思危跟着莉雅的父母来到了墓园,很多人已经聚集在了这里,跟随莉雅父母来的几个大汉小心地抬下莉雅的棺木,走到早已准备好的墓地前。
牧师嘴里念着思危听不懂的咒语,所有人都穿着黑色,大汉慢慢把棺木放进墓坑,牧师撒进些许神物,继续念着咒语,莉雅的妈妈终于承受不住,扑进莉雅爸爸怀里哭泣起来。
思危看着哭泣的妈妈,心里很难受,她静静注视着棺木,很想再看一眼莉雅的摸样,已是不可能了。

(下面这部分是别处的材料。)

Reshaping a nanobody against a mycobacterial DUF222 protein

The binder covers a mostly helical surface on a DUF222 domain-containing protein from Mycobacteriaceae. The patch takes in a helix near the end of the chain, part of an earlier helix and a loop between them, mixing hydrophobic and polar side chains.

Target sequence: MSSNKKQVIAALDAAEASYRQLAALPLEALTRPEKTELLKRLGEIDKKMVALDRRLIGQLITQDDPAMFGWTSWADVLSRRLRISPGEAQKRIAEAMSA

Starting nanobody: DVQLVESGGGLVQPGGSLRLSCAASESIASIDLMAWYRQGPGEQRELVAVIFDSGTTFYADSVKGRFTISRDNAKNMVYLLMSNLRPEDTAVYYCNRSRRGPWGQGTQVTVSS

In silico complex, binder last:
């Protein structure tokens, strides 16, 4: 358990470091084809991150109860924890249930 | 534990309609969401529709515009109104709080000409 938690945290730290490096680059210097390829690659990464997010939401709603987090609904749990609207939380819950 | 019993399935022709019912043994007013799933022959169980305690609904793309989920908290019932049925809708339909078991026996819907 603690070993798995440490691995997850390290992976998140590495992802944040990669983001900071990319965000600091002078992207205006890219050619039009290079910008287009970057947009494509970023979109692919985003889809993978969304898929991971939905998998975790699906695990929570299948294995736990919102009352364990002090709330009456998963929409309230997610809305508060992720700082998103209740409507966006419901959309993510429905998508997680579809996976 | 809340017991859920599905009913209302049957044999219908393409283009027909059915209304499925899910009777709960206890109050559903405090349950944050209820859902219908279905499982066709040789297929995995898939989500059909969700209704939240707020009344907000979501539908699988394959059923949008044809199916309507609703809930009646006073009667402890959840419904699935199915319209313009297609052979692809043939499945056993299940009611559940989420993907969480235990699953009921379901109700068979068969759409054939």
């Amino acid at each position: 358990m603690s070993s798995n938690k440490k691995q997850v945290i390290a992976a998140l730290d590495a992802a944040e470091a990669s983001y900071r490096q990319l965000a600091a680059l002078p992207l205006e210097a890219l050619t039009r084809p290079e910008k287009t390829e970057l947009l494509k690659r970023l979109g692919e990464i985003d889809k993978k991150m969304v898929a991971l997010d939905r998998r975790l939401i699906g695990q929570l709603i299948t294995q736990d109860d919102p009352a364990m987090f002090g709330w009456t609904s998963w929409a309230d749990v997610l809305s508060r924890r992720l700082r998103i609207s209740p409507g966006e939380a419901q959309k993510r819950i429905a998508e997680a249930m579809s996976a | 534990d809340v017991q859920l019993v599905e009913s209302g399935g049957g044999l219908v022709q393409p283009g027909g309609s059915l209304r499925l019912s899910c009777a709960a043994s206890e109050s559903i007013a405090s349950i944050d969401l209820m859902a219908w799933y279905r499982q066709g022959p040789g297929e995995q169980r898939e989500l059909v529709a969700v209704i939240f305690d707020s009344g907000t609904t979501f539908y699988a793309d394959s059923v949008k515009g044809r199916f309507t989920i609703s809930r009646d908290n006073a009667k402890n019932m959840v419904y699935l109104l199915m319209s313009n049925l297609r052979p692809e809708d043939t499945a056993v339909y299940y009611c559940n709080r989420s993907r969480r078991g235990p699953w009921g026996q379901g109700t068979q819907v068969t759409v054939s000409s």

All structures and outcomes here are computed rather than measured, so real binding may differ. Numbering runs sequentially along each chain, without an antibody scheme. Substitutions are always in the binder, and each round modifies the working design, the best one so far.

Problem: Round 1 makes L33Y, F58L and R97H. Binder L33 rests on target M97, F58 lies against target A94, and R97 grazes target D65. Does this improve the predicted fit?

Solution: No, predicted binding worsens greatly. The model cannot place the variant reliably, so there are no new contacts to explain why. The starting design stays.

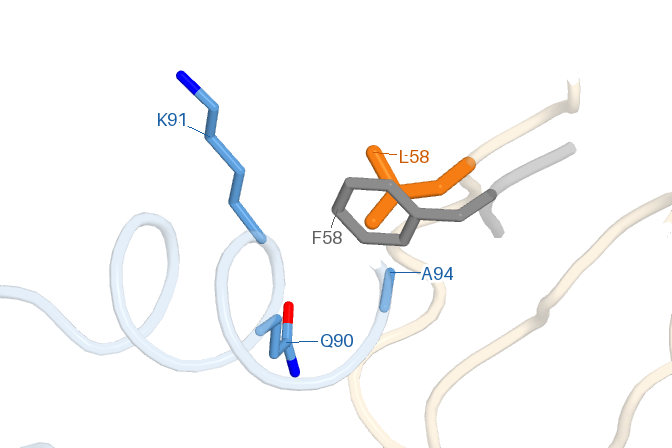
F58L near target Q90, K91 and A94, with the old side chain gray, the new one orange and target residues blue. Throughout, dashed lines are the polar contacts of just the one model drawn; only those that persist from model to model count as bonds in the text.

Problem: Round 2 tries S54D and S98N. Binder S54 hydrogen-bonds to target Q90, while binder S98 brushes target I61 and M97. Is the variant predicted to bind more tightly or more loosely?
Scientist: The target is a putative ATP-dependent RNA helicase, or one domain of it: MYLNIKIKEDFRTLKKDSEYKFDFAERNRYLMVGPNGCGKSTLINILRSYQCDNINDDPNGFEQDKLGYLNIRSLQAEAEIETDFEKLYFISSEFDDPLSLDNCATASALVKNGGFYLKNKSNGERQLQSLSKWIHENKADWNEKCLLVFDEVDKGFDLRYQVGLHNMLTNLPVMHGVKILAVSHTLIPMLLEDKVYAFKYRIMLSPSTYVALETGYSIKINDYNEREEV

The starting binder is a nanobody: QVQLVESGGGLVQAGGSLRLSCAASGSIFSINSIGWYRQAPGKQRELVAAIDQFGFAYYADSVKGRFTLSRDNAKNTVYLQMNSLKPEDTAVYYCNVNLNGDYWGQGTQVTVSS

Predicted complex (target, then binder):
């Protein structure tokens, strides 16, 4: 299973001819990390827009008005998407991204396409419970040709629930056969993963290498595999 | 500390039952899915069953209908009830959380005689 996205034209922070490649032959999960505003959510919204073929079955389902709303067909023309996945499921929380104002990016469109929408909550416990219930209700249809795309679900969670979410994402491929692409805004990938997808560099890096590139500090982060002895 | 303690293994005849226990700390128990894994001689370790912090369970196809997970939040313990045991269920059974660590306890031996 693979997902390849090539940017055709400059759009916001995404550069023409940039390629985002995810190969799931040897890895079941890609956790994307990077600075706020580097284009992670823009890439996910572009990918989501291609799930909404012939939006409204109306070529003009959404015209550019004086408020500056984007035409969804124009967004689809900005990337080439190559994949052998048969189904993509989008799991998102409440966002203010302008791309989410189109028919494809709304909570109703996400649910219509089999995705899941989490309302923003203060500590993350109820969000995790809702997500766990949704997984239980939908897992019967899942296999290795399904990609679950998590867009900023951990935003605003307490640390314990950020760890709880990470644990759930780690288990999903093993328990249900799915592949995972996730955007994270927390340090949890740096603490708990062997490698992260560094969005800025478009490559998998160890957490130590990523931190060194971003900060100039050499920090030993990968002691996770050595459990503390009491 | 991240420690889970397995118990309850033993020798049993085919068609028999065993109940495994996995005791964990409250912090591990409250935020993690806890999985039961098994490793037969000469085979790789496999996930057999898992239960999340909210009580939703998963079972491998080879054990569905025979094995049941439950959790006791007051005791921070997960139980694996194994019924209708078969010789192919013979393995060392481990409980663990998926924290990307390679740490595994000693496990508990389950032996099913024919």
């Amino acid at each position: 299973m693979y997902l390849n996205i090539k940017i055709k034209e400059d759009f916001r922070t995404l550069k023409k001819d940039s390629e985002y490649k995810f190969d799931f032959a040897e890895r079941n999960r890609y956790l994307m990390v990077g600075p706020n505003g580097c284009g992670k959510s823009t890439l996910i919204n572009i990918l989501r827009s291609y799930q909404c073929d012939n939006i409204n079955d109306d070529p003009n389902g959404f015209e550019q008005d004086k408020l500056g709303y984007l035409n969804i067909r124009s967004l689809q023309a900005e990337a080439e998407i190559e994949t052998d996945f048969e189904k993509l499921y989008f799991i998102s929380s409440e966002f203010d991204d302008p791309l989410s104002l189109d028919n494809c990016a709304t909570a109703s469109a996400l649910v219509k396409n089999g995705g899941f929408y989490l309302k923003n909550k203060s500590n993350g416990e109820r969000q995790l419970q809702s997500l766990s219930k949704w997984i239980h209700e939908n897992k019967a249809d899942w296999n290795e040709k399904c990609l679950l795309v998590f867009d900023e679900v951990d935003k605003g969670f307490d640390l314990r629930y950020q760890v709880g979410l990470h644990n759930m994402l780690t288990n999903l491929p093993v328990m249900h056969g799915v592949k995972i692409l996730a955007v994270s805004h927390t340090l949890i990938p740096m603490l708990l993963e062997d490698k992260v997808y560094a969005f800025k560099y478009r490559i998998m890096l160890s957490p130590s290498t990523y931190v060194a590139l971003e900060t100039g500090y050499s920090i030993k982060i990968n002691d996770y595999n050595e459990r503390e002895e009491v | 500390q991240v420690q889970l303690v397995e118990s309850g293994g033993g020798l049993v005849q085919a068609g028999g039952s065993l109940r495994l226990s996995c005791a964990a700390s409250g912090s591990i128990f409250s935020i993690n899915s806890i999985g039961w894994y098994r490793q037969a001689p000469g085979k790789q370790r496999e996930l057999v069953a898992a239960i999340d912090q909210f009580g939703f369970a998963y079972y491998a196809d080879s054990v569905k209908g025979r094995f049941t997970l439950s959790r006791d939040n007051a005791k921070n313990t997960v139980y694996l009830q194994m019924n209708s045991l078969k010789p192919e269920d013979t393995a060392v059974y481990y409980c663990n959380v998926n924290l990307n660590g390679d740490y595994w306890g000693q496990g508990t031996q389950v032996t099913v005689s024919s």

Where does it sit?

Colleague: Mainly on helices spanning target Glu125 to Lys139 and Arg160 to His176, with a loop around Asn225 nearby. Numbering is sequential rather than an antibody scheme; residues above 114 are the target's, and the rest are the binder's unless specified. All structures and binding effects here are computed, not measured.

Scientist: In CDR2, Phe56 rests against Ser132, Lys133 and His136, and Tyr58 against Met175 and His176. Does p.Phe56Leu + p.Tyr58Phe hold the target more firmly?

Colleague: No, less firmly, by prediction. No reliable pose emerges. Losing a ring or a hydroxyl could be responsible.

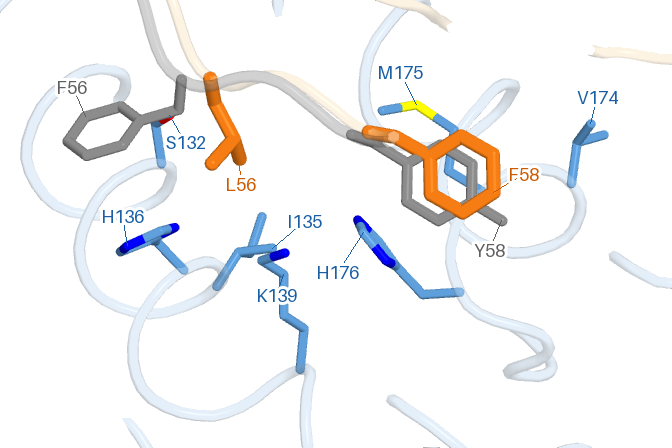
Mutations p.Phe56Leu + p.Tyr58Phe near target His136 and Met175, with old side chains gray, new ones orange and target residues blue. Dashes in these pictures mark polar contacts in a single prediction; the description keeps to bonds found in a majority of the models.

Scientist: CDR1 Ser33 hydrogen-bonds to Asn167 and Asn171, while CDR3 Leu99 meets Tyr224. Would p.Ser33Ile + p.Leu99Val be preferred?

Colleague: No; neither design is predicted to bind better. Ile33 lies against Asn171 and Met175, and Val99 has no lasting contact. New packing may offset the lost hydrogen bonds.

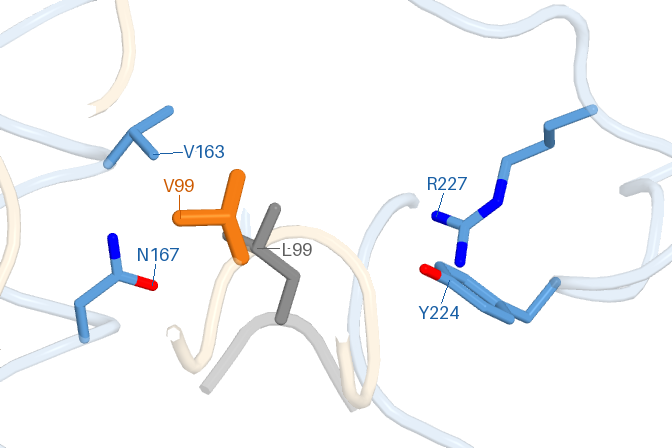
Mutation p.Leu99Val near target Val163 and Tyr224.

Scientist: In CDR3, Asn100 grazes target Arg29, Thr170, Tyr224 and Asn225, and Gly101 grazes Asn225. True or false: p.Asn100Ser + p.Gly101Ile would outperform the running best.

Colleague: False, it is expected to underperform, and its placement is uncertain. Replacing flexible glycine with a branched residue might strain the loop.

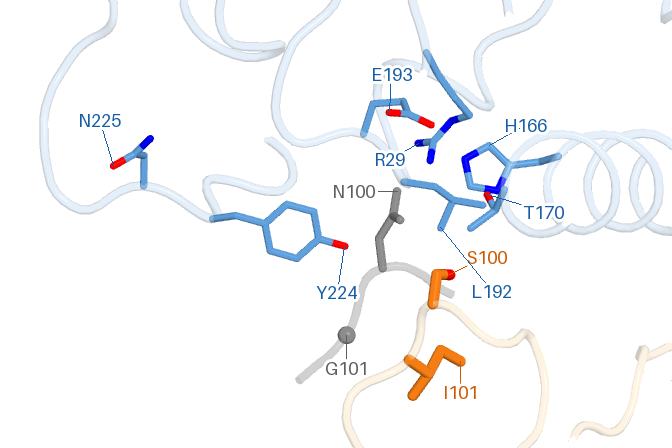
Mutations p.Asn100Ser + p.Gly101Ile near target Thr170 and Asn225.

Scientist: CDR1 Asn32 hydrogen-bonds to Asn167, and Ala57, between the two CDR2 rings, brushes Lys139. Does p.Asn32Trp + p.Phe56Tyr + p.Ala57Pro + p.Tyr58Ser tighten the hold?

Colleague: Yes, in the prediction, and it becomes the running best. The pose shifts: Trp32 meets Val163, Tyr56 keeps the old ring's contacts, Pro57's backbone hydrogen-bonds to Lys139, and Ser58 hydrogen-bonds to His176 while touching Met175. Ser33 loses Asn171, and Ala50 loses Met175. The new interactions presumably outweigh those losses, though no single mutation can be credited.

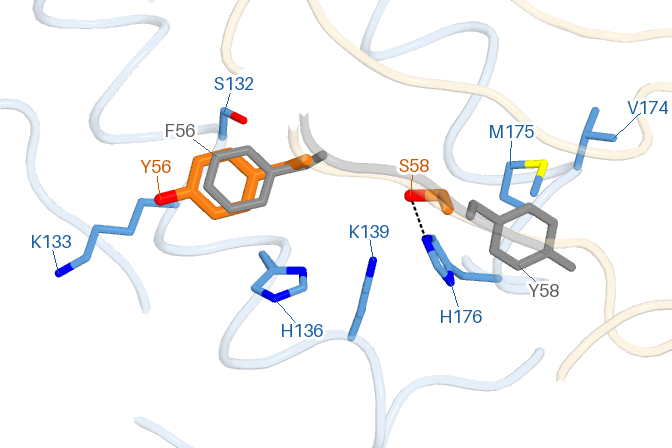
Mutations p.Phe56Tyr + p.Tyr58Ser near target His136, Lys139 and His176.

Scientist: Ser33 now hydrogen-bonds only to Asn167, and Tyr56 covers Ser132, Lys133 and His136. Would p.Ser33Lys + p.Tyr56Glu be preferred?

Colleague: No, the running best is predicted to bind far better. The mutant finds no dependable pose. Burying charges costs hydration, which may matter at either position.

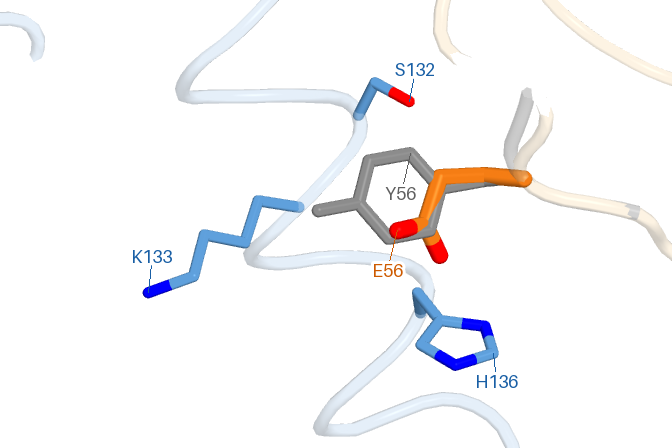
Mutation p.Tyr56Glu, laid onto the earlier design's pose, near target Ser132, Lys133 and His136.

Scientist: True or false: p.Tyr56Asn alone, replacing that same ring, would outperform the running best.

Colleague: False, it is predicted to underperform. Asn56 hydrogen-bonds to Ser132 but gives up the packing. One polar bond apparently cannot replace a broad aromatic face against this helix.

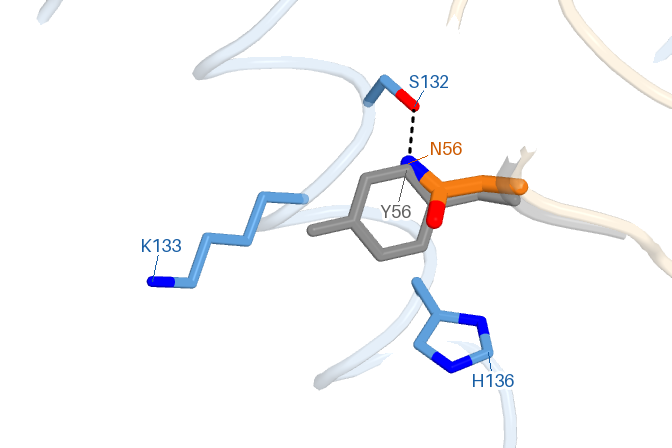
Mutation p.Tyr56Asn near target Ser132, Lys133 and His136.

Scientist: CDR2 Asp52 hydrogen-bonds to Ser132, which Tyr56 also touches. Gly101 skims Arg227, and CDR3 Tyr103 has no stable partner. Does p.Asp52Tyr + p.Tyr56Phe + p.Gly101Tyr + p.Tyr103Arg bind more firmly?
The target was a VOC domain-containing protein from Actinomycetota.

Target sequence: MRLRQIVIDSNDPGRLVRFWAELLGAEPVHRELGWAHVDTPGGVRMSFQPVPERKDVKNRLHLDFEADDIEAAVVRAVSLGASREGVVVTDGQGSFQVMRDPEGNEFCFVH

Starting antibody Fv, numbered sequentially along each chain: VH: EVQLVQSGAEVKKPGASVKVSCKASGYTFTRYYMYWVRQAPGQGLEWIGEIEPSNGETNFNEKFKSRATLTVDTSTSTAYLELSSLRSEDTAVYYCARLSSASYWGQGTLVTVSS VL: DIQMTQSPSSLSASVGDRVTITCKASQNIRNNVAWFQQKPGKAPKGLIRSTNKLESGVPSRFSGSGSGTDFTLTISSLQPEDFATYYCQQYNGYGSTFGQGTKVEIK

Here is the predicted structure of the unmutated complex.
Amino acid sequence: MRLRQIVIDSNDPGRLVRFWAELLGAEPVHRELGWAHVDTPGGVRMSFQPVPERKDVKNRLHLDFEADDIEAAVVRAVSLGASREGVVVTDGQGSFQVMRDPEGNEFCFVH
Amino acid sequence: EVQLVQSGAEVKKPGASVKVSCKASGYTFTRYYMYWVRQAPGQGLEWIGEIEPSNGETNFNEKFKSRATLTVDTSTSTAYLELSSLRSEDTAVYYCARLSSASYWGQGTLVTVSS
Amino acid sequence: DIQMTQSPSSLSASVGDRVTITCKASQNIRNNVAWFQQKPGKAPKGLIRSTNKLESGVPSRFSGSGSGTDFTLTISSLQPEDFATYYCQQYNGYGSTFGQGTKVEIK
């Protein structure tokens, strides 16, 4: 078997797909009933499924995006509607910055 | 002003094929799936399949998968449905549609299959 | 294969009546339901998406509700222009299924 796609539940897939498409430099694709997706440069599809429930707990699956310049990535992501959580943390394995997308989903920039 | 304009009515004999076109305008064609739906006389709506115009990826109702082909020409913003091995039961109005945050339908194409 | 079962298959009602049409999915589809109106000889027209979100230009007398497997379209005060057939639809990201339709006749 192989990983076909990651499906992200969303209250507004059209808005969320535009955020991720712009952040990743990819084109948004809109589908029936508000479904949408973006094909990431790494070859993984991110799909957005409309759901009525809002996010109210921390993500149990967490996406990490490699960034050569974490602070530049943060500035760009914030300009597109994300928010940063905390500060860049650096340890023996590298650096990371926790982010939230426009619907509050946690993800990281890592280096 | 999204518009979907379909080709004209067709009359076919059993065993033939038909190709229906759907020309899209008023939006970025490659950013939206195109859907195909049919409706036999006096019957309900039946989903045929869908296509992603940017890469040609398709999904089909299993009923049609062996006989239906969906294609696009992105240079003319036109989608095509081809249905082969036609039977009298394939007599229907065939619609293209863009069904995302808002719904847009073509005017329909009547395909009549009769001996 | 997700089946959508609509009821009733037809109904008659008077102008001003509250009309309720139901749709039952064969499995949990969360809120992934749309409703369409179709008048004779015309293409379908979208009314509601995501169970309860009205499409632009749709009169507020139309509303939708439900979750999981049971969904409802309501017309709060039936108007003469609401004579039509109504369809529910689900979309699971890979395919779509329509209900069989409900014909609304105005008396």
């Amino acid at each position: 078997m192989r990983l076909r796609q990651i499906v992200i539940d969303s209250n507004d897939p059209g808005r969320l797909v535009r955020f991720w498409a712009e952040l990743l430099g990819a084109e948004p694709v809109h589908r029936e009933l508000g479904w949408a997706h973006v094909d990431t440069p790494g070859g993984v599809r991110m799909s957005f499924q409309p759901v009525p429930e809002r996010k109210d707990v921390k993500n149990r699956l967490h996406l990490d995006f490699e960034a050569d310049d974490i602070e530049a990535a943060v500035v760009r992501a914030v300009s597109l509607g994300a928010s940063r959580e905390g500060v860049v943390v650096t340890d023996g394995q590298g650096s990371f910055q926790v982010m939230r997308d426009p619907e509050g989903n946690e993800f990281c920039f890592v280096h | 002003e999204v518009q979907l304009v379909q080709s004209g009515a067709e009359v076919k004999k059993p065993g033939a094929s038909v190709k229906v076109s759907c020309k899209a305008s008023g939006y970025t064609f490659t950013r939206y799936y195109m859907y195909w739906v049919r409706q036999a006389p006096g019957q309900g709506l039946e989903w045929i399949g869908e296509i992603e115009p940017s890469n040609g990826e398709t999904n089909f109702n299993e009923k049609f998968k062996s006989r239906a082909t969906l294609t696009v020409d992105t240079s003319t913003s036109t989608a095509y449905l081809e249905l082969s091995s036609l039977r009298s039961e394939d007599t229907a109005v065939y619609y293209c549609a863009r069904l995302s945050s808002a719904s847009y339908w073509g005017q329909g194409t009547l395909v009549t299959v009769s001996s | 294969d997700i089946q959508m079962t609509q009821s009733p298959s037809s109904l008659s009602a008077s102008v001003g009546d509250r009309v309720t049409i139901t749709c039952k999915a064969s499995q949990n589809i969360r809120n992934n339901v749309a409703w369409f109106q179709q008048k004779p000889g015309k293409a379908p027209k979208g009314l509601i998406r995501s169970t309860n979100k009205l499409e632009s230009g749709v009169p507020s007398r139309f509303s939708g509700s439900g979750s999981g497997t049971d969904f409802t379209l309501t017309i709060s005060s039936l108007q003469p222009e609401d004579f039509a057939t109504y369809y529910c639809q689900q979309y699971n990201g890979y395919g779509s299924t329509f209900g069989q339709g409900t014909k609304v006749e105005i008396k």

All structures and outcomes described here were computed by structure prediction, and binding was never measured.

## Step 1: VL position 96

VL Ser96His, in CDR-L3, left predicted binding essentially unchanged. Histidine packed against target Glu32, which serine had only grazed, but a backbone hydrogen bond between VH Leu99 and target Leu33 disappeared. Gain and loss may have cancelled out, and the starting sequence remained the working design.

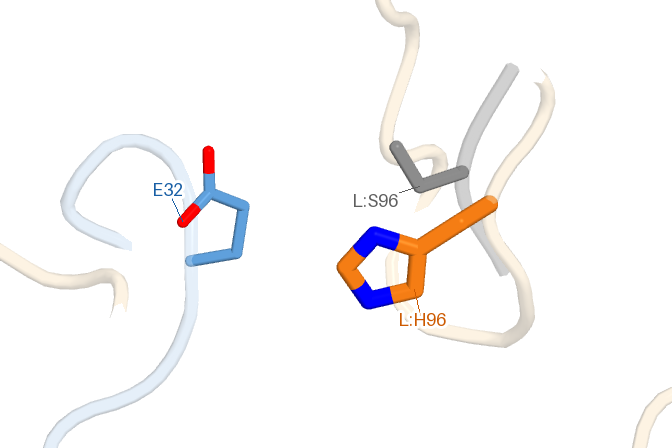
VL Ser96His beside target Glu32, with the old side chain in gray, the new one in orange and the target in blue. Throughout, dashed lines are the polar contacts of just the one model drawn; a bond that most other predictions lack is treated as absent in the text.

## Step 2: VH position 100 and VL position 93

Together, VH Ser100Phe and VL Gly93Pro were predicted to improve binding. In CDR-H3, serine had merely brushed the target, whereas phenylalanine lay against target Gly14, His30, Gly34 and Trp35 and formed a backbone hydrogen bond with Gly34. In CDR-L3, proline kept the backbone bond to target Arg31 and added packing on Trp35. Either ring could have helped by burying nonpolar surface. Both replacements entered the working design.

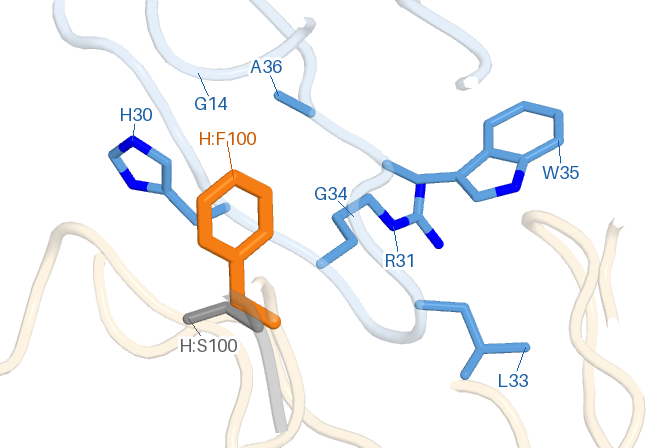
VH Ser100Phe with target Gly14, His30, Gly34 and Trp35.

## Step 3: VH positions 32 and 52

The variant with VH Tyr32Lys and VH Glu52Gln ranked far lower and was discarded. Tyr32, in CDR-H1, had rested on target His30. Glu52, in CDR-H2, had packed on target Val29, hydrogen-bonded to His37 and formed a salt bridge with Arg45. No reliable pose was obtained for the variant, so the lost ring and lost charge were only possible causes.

送葬仪式结束后,大汉埋了莉雅的棺木,众人慢慢离去,莉雅的父母走向思危,安慰她不要太难过。
思危没有想到莉雅的父母会如此关心自己,心下一片感动,她拥抱了妈妈和爸爸,便回到了自己的小酒庄。
小酒庄里到处都是莉雅的味道,那张宽大的床上,思危每晚都会抱着莉雅入睡,莉雅也总是喜欢和思危打打闹闹。
“色狼,小坏蛋…”这些熟悉的代名词总会回荡在思危耳边,她好想莉雅再这样叫她,却是再也不可能了。
思危拿起放在床头的莉雅和自己的合照,照片里可爱的莉雅闭着眼睛吻向自己的脸,是那样的欢快和纯真。
思危收起相片,她慢慢收拾起莉雅的衣物,那透着莉雅体香的华美服饰,还散着香味,思危不禁拿起衣物往自己鼻尖送去。
思危轻轻吻着莉雅的衣服,回想着自己和莉雅爱爱时候的情景,思危想念莉雅的吻,想念莉雅的一切。
酒庄外那一片绿地,留着莉雅辛勤栽种的蔬菜,已到秋收季节,却没有人再去摘取那丰盛的果实。
“莉雅,你在天堂还好吗?你可知道,我好想你,好想你!”思危忧郁的双眼望着天空,内心渴望着。
思危车祸后便止不住自己一遍又一遍不停清扫的动作,整个小酒庄,从她回到巴黎后,便被她收拾地异常干净。
思危决定卖掉小酒庄,并把卖掉的钱都给莉雅的父母,女儿莫名丧命,最悲惨的就是已经年迈的父母了。
白发人送黑发人是人生最痛苦的事情,思危觉得自己除了要时常去看望莉雅的父母,还要给他们一笔钱好让他们活得更惬意些。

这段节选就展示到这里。